» **Aim of the exercise**
Check every line below, and copy those that include "also".

» **Input for this task**
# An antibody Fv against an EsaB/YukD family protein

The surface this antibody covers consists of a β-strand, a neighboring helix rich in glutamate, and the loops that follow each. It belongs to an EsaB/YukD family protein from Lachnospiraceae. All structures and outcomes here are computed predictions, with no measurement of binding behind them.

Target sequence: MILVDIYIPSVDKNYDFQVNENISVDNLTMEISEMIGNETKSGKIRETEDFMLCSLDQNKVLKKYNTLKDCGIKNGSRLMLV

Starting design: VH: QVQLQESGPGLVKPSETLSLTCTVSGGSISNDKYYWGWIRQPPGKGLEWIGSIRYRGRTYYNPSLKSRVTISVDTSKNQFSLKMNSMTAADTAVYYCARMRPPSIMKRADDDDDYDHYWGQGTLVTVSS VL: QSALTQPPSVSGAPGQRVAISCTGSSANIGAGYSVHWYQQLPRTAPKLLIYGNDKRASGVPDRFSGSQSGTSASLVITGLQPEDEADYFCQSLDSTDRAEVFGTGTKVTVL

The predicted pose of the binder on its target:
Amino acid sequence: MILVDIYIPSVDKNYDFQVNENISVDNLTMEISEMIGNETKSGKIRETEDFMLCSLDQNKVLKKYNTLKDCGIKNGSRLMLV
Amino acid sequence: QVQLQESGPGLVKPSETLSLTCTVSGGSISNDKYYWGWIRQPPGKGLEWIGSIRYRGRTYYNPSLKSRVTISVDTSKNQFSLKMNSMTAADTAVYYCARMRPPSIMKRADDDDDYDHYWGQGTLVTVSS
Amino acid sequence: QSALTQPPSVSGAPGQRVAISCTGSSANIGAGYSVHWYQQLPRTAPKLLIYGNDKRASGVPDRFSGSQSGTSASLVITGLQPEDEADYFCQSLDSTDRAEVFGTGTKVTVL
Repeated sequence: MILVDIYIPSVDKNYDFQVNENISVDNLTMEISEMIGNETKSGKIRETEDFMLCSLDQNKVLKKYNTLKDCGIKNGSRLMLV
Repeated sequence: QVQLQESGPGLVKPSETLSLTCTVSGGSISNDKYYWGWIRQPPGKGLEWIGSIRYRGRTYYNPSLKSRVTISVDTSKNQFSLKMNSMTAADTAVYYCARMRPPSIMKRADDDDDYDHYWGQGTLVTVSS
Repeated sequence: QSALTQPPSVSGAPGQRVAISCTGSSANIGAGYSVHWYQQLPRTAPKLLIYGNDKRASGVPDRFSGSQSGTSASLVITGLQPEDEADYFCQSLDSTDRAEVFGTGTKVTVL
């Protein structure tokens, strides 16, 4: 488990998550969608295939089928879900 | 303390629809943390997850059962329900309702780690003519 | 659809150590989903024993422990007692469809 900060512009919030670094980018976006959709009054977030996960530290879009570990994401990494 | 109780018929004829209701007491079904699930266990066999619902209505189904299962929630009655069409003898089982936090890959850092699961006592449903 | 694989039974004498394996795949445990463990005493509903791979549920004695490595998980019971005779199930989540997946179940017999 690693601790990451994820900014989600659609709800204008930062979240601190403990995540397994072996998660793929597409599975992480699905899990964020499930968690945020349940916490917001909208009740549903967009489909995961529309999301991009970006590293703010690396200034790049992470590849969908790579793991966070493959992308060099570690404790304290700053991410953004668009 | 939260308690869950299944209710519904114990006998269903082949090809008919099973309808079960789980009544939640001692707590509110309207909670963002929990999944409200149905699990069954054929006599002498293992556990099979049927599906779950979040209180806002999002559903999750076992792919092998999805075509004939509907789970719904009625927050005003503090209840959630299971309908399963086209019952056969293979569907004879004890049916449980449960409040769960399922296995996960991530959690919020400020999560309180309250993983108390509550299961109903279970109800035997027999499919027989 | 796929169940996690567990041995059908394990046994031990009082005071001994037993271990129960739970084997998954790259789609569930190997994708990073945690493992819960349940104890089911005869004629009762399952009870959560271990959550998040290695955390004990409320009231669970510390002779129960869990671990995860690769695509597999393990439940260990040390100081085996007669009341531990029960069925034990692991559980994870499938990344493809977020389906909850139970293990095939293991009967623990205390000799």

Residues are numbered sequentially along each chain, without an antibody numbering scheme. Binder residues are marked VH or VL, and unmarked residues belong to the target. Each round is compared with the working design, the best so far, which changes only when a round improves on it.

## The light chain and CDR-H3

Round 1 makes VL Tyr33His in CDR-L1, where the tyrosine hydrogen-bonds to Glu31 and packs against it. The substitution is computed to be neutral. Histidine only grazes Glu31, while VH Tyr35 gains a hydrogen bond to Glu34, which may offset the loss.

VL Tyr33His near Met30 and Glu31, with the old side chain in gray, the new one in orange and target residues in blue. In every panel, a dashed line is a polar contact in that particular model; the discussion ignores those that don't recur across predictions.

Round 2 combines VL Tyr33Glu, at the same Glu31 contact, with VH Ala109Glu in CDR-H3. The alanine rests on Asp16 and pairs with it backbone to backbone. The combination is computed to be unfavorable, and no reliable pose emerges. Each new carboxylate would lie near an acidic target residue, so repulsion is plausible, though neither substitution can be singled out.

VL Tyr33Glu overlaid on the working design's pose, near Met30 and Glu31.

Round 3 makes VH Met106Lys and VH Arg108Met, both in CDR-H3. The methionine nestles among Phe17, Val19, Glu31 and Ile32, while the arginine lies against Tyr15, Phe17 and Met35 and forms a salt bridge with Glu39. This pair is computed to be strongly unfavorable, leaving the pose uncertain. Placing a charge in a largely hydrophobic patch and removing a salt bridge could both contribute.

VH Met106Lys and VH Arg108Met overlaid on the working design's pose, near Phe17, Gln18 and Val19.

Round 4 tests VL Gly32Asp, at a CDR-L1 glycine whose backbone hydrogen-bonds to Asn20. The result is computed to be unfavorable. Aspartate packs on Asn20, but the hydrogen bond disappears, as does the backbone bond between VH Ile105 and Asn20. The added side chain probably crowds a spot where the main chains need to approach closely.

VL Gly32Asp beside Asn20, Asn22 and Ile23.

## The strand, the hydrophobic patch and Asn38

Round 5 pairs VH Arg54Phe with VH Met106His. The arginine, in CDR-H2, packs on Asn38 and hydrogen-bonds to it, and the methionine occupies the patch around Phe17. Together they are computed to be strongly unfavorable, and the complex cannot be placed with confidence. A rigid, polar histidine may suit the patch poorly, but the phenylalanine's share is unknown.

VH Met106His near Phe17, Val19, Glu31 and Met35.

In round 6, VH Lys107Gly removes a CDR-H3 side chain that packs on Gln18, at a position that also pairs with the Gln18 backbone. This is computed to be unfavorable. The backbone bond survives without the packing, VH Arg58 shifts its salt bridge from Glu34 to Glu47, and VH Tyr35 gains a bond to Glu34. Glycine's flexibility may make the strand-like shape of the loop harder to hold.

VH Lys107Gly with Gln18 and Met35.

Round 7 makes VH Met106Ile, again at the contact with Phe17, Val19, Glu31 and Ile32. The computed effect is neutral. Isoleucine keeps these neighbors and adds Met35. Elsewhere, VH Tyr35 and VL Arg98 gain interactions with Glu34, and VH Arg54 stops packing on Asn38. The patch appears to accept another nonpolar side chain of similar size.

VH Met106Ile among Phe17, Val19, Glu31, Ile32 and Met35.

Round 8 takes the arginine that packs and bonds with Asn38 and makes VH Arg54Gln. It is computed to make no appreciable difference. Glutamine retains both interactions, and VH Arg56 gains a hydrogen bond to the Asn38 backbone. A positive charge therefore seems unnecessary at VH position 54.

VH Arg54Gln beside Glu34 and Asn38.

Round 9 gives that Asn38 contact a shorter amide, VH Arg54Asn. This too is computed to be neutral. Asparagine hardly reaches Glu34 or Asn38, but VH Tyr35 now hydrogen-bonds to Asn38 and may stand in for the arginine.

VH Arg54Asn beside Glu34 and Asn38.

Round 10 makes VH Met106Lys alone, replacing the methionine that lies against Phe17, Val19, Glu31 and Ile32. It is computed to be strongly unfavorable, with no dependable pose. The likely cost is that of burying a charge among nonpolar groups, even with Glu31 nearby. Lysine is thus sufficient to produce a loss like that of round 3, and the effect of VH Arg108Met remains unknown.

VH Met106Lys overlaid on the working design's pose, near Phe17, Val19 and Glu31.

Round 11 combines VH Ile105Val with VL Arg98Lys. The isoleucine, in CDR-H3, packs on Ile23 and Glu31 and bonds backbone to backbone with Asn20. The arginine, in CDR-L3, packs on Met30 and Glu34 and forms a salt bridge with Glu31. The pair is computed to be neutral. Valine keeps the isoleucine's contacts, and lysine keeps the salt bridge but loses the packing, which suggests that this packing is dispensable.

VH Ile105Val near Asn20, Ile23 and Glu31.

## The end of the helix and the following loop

* * *

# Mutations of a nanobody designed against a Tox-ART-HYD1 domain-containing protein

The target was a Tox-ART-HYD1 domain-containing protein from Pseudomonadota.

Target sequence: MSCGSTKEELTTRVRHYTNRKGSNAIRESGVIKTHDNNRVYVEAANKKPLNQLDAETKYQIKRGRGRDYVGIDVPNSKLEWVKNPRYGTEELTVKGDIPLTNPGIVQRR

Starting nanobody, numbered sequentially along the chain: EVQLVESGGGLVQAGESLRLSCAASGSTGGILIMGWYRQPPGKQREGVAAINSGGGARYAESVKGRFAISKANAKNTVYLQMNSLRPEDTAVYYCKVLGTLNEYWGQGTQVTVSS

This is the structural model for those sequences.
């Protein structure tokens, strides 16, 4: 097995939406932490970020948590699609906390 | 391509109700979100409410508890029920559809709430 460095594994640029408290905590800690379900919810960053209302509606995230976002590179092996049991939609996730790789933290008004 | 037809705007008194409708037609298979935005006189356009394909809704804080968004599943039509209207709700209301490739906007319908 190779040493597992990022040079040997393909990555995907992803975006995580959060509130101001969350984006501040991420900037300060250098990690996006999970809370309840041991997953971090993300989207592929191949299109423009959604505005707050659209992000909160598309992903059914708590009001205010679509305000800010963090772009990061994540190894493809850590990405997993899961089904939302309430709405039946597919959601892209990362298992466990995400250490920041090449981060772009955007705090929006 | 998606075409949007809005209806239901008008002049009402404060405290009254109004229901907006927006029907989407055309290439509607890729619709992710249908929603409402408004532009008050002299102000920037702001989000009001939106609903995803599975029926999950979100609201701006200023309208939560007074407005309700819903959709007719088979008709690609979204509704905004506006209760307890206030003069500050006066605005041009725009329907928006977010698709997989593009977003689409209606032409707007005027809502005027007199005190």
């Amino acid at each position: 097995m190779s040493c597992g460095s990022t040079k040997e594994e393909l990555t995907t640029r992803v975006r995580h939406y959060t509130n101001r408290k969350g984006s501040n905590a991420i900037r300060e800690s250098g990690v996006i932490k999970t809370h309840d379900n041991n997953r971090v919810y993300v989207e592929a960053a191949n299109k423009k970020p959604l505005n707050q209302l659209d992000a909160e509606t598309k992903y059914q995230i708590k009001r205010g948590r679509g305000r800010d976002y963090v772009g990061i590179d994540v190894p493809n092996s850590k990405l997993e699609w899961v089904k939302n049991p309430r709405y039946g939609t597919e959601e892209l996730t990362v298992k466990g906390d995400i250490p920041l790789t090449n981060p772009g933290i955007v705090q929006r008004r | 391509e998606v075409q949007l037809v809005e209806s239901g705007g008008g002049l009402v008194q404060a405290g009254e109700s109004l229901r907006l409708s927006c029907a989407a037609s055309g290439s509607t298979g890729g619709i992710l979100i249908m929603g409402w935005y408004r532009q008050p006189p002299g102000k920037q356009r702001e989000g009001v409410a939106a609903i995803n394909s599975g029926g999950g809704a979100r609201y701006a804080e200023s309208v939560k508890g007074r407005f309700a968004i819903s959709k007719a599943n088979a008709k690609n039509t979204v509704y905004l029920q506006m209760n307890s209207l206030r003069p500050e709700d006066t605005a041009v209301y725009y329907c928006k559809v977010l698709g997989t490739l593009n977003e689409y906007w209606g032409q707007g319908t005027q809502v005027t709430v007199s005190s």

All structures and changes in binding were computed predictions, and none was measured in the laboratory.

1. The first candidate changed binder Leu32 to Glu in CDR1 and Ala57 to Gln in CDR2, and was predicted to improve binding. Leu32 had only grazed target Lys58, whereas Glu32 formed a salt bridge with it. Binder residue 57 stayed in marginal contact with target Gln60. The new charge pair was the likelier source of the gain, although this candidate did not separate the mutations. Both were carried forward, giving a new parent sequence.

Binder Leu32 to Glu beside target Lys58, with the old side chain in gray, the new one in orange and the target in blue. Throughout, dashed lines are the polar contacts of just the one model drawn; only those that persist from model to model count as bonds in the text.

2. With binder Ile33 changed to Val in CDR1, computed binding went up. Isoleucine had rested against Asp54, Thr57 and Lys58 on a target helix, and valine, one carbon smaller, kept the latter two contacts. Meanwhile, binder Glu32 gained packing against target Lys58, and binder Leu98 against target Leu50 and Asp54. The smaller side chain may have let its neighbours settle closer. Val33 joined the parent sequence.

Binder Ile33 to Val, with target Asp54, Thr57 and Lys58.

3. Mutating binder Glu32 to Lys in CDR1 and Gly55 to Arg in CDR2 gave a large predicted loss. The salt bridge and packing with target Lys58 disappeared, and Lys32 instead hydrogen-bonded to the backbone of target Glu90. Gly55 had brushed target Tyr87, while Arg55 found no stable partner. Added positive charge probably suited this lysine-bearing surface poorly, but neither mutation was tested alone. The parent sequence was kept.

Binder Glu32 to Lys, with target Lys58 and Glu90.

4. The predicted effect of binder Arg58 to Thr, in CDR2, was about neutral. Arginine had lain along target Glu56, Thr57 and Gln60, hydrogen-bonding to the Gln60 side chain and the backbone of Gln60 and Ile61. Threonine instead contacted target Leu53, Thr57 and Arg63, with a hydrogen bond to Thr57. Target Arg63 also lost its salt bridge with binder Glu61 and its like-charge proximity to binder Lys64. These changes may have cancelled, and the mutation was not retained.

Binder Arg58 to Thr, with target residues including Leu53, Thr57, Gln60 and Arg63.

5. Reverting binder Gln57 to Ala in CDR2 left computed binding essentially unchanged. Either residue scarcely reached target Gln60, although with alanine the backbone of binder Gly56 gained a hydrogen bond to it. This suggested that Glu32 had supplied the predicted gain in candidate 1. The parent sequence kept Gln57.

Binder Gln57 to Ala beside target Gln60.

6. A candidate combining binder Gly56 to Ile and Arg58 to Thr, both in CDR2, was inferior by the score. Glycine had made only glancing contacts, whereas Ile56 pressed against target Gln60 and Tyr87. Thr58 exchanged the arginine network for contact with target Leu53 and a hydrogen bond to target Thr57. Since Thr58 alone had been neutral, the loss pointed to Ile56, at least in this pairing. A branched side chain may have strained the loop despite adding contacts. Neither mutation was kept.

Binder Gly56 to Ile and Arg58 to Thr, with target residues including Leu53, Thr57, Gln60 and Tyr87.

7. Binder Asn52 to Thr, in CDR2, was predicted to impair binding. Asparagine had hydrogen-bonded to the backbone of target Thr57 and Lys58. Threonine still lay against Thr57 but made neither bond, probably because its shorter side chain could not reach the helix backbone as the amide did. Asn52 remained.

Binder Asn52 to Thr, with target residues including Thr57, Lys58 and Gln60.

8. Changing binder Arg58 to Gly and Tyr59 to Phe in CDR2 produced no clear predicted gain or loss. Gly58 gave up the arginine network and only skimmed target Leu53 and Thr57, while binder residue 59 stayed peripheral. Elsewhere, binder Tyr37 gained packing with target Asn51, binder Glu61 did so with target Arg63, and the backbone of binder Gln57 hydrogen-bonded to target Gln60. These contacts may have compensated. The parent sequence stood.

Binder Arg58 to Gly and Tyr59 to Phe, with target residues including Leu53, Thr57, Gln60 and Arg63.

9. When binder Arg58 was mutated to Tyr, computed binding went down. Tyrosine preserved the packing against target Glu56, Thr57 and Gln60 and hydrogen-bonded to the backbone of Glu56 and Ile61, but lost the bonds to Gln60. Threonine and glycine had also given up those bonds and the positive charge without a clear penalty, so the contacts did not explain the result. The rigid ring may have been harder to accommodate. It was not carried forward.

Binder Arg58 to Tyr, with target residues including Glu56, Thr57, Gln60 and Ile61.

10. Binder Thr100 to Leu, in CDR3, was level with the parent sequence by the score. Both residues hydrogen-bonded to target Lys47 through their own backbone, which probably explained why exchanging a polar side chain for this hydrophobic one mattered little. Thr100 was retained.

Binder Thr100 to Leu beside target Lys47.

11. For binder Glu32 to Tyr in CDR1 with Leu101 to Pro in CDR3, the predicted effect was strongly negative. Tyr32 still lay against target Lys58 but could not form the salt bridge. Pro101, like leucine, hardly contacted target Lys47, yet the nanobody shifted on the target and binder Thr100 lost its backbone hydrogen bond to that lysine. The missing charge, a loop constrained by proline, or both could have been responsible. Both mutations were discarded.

» **Exercise output**
In round 6, VH Lys107Gly removes a CDR-H3 side chain that packs on Gln18, at a position that also pairs with the Gln18 backbone. This is computed to be unfavorable. The backbone bond survives without the packing, VH Arg58 shifts its salt bridge from Glu34 to Glu47, and VH Tyr35 gains a bond to Glu34. Glycine's flexibility may make the strand-like shape of the loop harder to hold.
4. The predicted effect of binder Arg58 to Thr, in CDR2, was about neutral. Arginine had lain along target Glu56, Thr57 and Gln60, hydrogen-bonding to the Gln60 side chain and the backbone of Gln60 and Ile61. Threonine instead contacted target Leu53, Thr57 and Arg63, with a hydrogen bond to Thr57. Target Arg63 also lost its salt bridge with binder Glu61 and its like-charge proximity to binder Lys64. These changes may have cancelled, and the mutation was not retained.
9. When binder Arg58 was mutated to Tyr, computed binding went down. Tyrosine preserved the packing against target Glu56, Thr57 and Gln60 and hydrogen-bonded to the backbone of Glu56 and Ile61, but lost the bonds to Gln60. Threonine and glycine had also given up those bonds and the positive charge without a clear penalty, so the contacts did not explain the result. The rigid ring may have been harder to accommodate. It was not carried forward.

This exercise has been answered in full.